Students were given two sheets of paper. They cut out simple shapes on one sheet. For instance the woman seated in front of me cut out a leaf shape. The negative shape, or the paper outside the leaf shape, was placed on a sheet of Plexiglas and a brayer was used to roll the ink onto the Plexiglas. When the paper was removed, only the leaf shape was inked. Q tips were used to smear and remove some ink to add texture. The positive leaf shape was then placed over the inked leaf shape and a new color ink was rolled down. When the paper was removed the printing plate was ready. A clean sheet of paper was lightly spritzed with water and placed on top of the printing plate. The plate was rolled under pressure. Then came the reveal, as the paper was pealed off. Mono means there was only one print made. One student went so far as to print a rendition of the human brain. There is an undeniable childish delight when the print is finally seen.

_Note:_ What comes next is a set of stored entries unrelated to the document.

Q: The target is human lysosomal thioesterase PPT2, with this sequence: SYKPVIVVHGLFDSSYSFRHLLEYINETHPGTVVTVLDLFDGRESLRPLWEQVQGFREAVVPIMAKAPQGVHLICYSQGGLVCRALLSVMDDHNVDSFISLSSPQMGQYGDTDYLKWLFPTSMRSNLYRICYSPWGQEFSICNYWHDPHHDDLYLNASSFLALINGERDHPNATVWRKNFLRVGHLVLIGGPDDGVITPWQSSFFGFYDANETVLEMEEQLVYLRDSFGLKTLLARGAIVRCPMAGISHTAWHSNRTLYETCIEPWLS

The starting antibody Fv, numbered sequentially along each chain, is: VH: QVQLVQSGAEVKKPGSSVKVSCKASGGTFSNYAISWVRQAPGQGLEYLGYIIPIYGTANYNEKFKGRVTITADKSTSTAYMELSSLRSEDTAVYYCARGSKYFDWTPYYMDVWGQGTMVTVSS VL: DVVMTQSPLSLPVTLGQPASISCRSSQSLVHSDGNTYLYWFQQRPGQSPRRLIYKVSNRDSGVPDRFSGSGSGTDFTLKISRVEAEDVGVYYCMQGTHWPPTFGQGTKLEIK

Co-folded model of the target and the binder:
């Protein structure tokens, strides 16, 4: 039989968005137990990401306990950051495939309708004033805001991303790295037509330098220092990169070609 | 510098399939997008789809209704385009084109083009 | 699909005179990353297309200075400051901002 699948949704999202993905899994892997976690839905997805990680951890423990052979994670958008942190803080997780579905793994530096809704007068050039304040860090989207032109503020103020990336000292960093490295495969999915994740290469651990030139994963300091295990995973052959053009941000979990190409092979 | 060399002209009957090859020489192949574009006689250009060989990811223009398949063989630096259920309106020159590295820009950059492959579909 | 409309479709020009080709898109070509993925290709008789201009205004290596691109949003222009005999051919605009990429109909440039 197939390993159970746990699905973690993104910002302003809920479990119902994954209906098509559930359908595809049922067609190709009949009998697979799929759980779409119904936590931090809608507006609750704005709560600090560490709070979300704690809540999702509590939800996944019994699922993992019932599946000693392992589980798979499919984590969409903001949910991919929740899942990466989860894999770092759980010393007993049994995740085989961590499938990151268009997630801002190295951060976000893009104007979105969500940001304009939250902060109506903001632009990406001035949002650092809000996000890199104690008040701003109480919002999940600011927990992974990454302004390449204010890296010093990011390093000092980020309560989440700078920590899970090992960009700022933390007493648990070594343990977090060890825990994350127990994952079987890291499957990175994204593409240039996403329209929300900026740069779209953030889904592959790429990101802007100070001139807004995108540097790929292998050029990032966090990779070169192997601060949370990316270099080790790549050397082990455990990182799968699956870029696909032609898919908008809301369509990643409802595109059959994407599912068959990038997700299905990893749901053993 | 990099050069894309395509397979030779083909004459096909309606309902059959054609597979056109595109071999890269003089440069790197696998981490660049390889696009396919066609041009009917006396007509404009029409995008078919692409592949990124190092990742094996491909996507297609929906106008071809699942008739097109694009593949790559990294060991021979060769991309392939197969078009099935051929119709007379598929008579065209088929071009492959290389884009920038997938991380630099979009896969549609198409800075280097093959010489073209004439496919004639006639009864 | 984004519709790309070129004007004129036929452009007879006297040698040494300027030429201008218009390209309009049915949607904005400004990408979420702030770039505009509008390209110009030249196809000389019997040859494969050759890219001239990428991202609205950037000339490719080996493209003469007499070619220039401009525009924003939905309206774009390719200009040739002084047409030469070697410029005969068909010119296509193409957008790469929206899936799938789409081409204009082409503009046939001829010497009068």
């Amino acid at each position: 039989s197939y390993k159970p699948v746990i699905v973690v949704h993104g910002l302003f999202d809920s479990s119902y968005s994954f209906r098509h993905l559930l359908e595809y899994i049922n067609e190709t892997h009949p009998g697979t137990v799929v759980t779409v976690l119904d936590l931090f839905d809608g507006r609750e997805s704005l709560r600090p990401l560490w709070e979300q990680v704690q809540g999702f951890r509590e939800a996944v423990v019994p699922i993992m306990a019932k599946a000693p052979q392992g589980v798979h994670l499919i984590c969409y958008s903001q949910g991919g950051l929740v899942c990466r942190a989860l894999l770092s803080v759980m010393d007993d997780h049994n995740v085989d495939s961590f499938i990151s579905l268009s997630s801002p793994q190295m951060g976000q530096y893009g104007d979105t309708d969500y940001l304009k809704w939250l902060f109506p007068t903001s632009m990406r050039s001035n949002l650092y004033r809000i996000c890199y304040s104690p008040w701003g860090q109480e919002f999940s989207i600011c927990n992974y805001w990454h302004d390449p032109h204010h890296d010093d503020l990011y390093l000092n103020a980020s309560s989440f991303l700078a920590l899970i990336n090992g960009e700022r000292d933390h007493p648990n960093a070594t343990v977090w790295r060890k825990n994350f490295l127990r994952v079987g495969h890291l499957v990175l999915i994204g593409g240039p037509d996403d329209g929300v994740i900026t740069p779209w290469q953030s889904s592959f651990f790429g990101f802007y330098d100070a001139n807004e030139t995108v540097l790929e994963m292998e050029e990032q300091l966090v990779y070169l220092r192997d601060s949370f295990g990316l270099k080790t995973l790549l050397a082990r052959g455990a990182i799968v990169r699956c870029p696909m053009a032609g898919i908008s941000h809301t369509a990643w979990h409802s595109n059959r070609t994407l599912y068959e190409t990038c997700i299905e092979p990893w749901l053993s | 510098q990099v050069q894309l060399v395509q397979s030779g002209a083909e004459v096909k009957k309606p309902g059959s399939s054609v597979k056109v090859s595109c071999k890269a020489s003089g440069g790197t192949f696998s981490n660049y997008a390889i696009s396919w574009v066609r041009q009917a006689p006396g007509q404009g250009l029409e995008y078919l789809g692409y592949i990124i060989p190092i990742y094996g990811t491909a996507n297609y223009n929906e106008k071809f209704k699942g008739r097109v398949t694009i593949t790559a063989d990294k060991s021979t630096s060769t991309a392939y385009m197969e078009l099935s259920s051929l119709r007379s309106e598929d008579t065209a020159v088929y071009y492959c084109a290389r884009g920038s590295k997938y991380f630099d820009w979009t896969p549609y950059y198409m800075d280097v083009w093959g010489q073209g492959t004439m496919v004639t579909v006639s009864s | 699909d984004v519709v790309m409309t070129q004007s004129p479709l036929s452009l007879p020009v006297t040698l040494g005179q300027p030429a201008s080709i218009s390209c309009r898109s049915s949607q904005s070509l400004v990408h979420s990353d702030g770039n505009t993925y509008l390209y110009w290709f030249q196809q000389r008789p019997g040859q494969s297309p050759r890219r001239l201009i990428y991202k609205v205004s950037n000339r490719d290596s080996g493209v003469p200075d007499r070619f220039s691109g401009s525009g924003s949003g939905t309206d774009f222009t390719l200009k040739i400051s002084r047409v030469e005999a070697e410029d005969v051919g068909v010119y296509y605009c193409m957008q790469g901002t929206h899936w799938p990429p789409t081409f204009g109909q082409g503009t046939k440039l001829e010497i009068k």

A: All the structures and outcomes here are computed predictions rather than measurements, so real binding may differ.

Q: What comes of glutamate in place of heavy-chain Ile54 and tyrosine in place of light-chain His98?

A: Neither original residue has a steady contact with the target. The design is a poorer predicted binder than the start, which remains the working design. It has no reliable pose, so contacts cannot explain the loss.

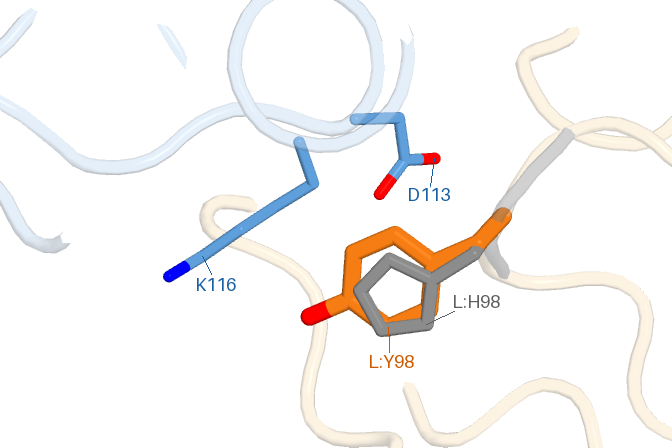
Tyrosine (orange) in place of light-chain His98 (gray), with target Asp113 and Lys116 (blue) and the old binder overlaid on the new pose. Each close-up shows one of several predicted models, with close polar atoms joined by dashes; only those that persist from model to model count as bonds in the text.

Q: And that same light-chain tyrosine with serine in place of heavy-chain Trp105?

Printmaking is not just for kids! The museum has set up its own print studio. Enjoy coffee and pastries in the morning while you create your own art prints, . No previous experience is necessary. Cost is just $12 per person. Each class will have a different focus.

You have one more opportunity to create art and treat yourself to something new!

Get up bright and early July 17, 9-10:30am, with coffee and pastry.